### Your task
This task calls for copying every line of the records that includes the word "residues".

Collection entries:
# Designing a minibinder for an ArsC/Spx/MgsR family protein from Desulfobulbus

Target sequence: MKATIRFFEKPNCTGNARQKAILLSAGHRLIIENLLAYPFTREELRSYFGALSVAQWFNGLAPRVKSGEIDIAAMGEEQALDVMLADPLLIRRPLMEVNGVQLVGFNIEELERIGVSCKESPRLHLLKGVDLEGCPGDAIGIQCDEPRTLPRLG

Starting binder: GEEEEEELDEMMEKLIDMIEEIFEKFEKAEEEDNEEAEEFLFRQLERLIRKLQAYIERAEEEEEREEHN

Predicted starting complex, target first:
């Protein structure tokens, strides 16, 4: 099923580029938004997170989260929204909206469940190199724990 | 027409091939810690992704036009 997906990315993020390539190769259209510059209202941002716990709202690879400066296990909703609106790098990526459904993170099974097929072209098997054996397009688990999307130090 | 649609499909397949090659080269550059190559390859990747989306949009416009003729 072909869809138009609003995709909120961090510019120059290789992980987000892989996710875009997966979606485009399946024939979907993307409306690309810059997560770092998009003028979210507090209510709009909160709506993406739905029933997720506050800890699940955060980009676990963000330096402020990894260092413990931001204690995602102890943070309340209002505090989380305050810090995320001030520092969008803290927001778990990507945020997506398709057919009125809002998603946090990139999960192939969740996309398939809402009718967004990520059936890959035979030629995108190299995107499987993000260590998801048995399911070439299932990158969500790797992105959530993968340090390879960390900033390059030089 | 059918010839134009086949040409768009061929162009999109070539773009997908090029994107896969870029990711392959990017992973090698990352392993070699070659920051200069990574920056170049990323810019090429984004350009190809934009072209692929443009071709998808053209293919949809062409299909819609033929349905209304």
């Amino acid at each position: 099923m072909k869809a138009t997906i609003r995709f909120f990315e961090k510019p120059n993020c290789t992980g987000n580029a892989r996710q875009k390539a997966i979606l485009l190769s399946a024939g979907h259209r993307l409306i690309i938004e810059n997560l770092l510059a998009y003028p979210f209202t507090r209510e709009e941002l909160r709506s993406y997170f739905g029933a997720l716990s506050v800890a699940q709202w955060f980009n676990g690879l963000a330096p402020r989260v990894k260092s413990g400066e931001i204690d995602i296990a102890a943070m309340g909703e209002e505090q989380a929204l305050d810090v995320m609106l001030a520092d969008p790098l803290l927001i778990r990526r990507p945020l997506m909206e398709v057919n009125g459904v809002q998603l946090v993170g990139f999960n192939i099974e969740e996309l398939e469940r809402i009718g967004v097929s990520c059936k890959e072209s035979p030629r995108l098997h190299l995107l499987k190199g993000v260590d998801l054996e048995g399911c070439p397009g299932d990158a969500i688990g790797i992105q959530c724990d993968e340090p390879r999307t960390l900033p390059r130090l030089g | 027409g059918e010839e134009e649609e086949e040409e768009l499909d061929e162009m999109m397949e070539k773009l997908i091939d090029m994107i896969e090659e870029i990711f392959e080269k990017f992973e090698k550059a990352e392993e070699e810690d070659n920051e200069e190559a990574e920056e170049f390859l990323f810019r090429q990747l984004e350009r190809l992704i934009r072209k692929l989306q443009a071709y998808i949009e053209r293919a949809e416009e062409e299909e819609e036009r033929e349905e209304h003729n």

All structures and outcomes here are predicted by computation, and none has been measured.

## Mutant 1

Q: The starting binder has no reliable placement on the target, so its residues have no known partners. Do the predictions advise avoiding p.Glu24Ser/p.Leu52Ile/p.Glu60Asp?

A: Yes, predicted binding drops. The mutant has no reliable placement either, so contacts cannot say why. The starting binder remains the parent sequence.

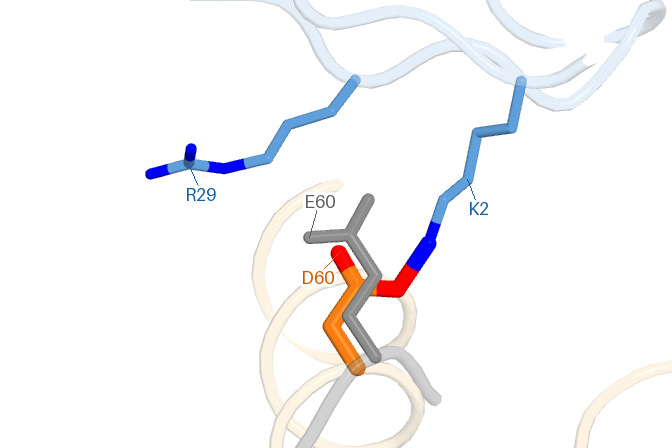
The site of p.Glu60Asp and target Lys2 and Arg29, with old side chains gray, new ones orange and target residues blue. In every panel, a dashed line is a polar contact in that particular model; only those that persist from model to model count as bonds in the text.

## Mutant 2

### Result for this task
Q: The starting binder has no reliable placement on the target, so its residues have no known partners. Do the predictions advise avoiding p.Glu24Ser/p.Leu52Ile/p.Glu60Asp?
The site of p.Glu60Asp and target Lys2 and Arg29, with old side chains gray, new ones orange and target residues blue. In every panel, a dashed line is a polar contact in that particular model; only those that persist from model to model count as bonds in the text.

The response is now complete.